A Smaller Memory Option Without a Different Software Platform
The 64GB configuration lowers the starting capacity while keeping the same development environment. According to NVIDIA, it uses the same GB10 chip, operating system and full AI software stack as the 128GB model.
The DGX Spark product page identifies both capacities as coherent unified system memory. Within each system, that memory serves the CPU and GPU. There is no conventional split between system memory and a separate graphics-card memory allocation.
For developers already building around NVIDIA software, continuity is the main attraction. The announcement lists support for NVIDIA Agent Toolkit, CUDA-X AI libraries, Nemotron models and frameworks including Ollama, vLLM and PyTorch with CUDA. Developers choosing the smaller configuration are intended to retain that environment without changing toolchains.

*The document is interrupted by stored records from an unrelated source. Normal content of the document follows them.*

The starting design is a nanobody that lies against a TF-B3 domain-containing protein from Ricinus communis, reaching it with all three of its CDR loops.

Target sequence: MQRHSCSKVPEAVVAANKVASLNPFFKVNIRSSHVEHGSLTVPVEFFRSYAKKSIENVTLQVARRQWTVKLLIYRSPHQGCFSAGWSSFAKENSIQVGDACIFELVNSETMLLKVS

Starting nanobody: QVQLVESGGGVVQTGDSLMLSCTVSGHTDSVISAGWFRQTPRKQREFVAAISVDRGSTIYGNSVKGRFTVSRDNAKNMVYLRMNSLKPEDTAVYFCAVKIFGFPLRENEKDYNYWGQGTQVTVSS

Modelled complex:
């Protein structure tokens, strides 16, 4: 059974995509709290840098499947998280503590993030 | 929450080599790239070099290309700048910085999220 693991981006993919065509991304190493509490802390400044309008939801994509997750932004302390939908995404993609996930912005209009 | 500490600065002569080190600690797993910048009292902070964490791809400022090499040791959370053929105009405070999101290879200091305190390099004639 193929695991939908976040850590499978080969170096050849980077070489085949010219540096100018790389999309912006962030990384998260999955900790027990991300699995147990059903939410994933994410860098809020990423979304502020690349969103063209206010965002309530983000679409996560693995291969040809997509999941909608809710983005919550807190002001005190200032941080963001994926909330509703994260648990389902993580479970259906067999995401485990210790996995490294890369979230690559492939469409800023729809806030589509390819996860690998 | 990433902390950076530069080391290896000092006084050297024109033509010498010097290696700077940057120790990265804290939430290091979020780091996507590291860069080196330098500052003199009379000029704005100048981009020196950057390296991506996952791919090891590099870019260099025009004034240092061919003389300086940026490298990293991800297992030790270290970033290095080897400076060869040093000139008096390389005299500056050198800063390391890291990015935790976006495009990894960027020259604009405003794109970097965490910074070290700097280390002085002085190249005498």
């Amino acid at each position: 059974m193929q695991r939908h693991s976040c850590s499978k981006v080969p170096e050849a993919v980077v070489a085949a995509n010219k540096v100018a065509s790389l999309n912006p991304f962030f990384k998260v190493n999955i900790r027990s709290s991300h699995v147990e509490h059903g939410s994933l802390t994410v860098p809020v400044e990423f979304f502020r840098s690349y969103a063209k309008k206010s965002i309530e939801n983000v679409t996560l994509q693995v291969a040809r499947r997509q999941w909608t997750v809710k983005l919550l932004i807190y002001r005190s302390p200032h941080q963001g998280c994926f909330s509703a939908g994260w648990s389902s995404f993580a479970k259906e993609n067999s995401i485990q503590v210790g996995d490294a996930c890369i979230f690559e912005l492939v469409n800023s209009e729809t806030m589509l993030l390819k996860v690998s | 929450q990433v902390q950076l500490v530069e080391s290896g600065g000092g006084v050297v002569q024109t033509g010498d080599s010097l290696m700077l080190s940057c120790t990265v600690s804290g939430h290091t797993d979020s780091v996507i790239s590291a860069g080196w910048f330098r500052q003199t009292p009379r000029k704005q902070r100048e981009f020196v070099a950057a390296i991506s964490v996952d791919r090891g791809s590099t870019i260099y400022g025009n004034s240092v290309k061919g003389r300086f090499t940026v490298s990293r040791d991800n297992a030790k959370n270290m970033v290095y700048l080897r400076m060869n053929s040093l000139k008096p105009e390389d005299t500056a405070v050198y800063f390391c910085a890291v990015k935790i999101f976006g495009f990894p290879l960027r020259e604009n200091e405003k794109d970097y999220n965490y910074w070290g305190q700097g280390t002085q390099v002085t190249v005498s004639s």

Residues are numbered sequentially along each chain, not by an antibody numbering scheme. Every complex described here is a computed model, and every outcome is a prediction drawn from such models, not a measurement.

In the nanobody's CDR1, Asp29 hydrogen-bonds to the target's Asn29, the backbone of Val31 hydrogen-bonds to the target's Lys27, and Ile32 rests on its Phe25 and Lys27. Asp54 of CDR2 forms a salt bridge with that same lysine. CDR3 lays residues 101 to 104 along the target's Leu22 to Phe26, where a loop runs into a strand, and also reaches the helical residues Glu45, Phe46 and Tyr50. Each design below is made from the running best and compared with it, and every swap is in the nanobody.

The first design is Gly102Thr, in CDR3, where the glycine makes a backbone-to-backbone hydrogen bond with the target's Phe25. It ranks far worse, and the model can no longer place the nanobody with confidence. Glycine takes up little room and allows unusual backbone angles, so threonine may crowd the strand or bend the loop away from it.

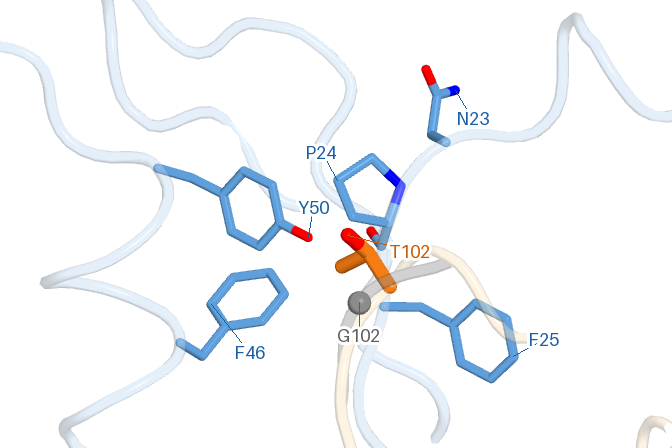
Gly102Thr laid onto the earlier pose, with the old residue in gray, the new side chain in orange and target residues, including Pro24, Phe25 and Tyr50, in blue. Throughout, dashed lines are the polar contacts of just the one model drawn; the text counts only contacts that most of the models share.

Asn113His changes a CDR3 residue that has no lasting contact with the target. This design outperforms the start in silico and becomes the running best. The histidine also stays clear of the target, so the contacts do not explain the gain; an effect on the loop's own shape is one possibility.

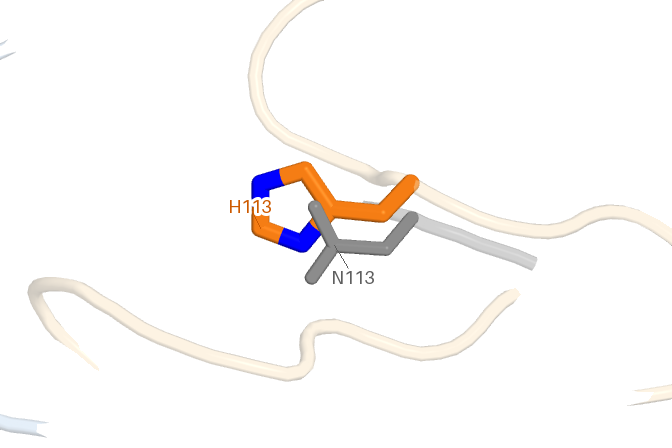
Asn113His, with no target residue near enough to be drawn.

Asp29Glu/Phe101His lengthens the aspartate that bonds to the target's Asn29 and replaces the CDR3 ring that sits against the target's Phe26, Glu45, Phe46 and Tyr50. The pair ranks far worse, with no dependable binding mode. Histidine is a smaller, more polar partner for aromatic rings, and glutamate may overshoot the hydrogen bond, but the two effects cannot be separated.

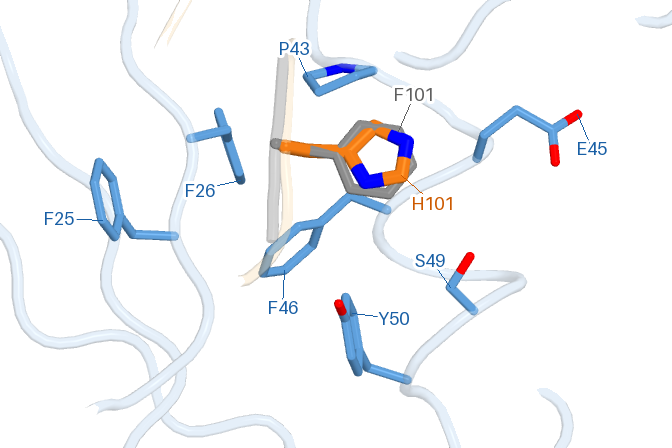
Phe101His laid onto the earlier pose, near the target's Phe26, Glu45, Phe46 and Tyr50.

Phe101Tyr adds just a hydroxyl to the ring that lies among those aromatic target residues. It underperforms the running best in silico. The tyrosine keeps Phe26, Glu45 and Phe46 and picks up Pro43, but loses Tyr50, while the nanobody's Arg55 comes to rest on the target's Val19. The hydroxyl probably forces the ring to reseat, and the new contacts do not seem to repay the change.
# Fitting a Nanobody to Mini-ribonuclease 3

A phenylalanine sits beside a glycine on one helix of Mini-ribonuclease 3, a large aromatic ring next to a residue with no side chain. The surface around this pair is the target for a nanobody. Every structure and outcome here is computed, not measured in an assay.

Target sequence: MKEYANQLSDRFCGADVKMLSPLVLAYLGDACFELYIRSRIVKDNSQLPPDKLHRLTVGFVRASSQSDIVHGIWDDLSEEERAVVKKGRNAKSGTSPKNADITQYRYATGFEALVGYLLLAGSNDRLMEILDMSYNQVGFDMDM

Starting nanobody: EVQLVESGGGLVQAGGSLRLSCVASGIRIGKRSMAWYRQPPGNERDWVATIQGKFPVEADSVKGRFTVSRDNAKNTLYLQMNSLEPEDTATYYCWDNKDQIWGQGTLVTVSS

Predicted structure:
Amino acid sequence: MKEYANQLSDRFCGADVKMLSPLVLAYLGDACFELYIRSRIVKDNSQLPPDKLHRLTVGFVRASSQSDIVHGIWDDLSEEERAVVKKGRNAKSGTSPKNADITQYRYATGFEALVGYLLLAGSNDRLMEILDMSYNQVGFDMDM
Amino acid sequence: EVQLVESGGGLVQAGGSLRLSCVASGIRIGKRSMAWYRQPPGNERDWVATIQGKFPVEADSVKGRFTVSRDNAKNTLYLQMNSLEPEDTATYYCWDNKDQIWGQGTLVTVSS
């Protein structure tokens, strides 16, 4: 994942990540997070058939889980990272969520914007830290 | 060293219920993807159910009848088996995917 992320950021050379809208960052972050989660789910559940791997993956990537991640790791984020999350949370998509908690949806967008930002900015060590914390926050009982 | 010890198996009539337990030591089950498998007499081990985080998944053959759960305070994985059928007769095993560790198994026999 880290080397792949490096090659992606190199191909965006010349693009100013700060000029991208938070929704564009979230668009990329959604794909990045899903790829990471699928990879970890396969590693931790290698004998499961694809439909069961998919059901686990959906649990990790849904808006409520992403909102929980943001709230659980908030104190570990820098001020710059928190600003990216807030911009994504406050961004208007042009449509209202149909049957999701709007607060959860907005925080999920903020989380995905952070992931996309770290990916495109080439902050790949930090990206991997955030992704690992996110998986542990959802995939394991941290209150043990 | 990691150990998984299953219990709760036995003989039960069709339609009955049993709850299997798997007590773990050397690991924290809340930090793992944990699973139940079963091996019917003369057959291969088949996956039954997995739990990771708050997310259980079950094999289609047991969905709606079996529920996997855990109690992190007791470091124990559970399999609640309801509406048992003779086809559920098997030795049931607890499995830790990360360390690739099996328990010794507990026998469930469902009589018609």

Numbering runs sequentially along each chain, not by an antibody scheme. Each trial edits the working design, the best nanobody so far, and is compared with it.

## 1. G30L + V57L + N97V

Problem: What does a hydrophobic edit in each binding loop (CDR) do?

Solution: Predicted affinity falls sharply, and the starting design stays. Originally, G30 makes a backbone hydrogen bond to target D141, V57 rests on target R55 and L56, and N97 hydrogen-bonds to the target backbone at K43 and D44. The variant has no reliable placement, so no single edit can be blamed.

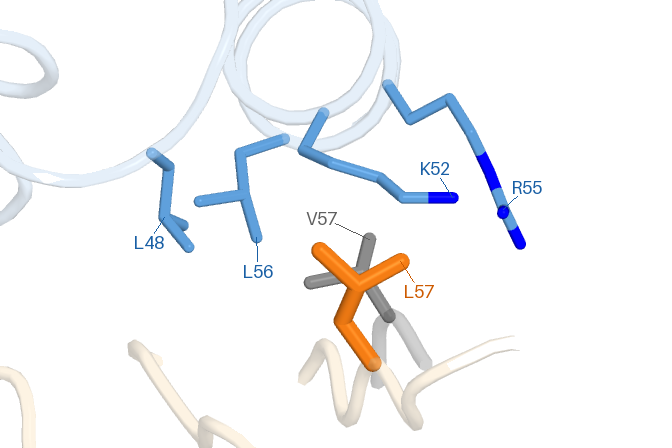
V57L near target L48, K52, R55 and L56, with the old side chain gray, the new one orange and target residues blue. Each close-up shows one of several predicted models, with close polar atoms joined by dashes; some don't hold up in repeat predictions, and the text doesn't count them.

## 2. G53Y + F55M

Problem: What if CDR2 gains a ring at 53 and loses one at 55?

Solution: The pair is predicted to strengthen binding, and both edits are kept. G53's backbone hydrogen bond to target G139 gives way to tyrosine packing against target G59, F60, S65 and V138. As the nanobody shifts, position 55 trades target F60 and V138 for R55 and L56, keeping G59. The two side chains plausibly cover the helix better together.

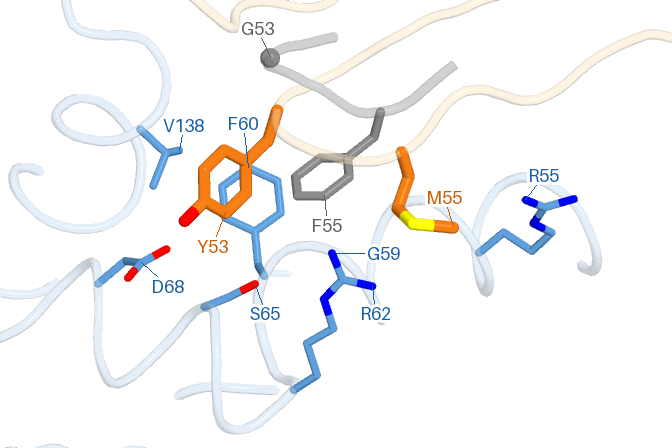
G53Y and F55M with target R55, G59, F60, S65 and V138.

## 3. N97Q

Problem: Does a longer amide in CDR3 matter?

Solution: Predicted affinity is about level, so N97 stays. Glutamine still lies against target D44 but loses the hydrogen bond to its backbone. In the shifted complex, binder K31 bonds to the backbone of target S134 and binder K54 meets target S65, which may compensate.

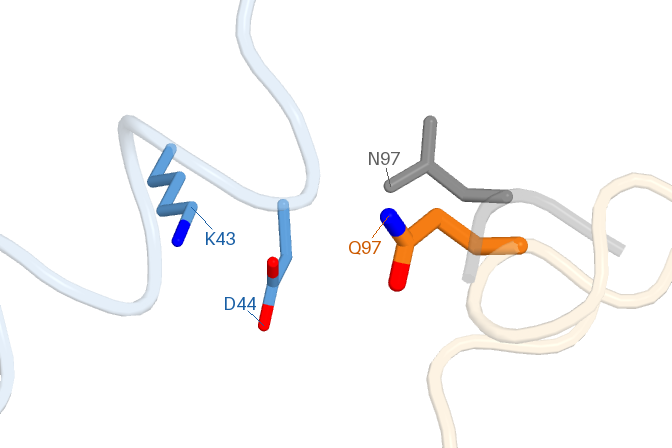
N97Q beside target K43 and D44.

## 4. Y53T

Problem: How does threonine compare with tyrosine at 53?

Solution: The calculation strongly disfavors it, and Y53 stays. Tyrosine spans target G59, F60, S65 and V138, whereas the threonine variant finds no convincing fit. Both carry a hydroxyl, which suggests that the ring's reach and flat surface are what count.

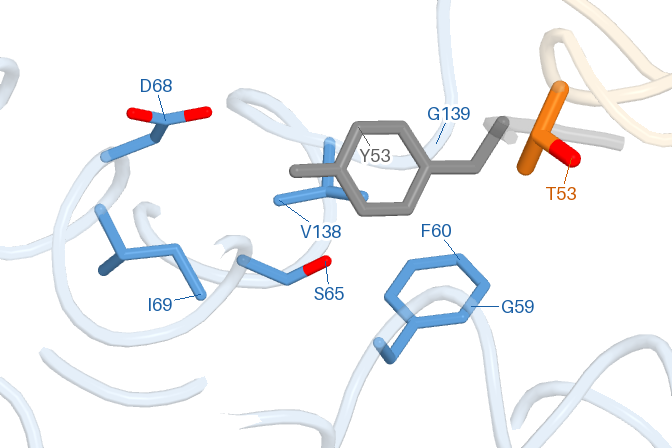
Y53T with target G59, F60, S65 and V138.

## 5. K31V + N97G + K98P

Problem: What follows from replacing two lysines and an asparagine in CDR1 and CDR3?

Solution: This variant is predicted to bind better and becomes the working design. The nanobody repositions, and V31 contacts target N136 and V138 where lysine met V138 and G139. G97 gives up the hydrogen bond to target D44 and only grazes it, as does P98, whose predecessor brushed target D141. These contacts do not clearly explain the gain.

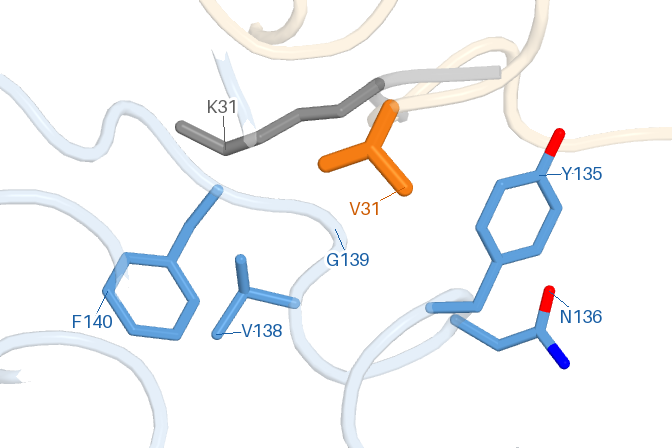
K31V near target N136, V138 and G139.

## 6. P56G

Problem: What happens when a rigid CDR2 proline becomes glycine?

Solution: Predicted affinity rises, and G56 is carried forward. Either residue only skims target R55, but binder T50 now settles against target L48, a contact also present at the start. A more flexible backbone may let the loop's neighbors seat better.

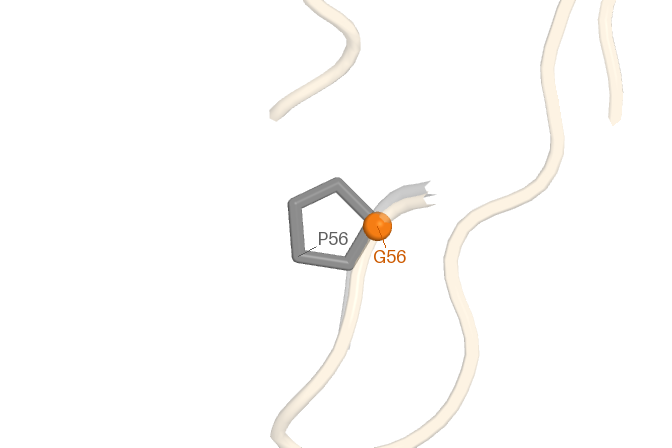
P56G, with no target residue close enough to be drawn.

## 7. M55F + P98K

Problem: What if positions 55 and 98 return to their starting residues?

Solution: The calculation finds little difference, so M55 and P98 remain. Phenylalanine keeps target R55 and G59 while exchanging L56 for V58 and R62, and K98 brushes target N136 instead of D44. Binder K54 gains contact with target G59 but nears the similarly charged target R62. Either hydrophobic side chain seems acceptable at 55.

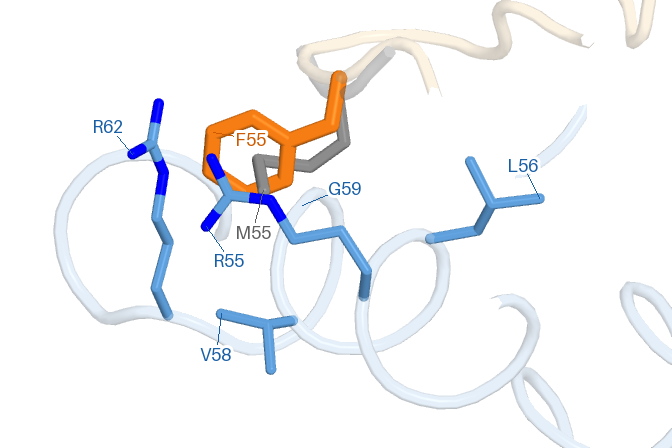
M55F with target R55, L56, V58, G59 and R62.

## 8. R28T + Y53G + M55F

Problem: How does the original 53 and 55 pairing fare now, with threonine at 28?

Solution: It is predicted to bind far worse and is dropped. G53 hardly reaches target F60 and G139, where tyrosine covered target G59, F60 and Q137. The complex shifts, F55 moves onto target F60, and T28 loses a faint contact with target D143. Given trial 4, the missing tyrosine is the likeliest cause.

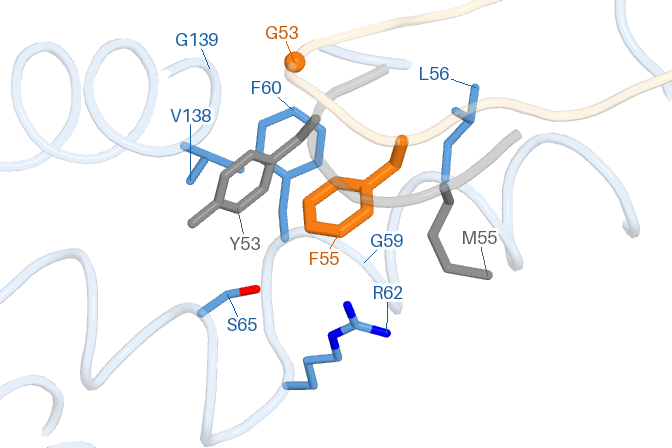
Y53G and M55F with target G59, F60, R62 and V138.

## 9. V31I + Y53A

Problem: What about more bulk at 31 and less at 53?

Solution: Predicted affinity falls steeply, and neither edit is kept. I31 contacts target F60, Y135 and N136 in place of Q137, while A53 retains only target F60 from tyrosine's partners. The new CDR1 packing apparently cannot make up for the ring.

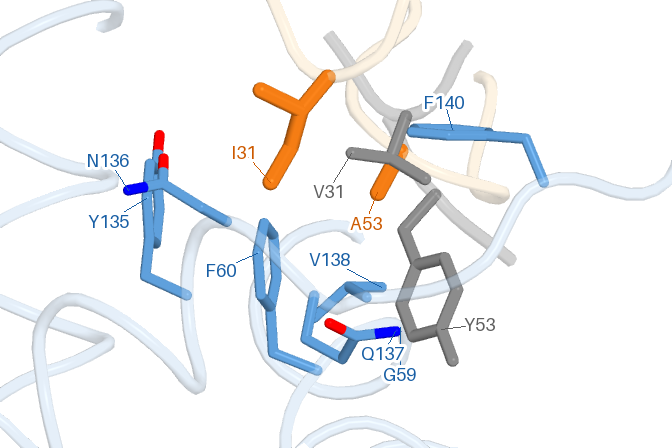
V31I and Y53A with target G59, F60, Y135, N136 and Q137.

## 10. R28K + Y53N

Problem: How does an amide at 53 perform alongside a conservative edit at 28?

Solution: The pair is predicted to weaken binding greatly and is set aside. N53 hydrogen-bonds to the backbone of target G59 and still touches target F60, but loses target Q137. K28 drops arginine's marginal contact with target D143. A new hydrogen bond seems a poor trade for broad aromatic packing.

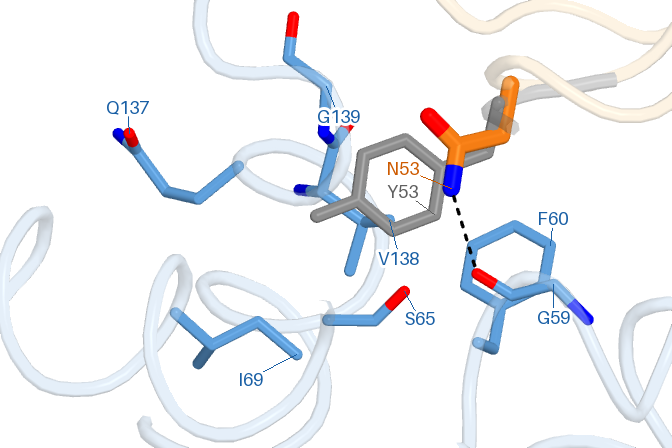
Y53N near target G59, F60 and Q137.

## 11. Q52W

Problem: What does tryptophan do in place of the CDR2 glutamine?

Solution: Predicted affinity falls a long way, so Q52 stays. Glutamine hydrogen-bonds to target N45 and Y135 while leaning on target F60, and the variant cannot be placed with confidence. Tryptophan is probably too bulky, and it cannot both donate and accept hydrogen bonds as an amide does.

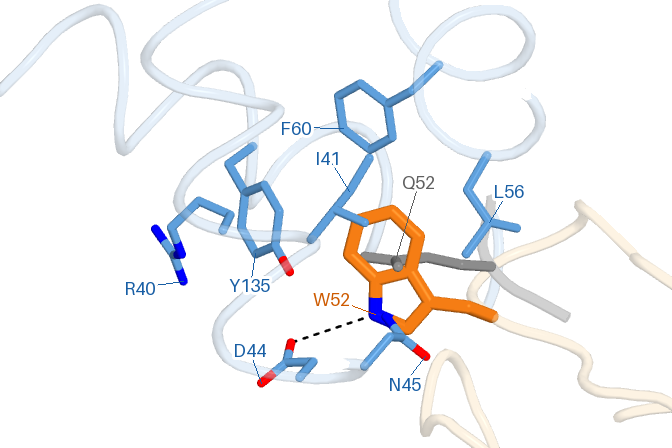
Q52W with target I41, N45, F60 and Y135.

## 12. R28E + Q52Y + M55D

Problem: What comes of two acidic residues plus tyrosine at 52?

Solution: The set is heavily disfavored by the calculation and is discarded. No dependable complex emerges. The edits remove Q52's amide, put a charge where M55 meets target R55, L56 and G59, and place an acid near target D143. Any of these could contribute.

NVIDIA says a single 64GB unit supports models of up to 100 billion parameters. That vendor-stated capacity limit is no promise that every model below that size will run comfortably.
Model precision, runtime overhead, context length and concurrent requests all affect an agent’s memory requirements. A heavily compressed model that fits in memory may leave less room for long conversations or several agents than its parameter count suggests.
The right buyer is someone with a reasonably defined workload: a coding assistant, document-analysis agent or local application whose chosen model and operating requirements fit within 64GB. Developers who already know they need substantially more capacity should evaluate the larger configuration or a cluster from the outset.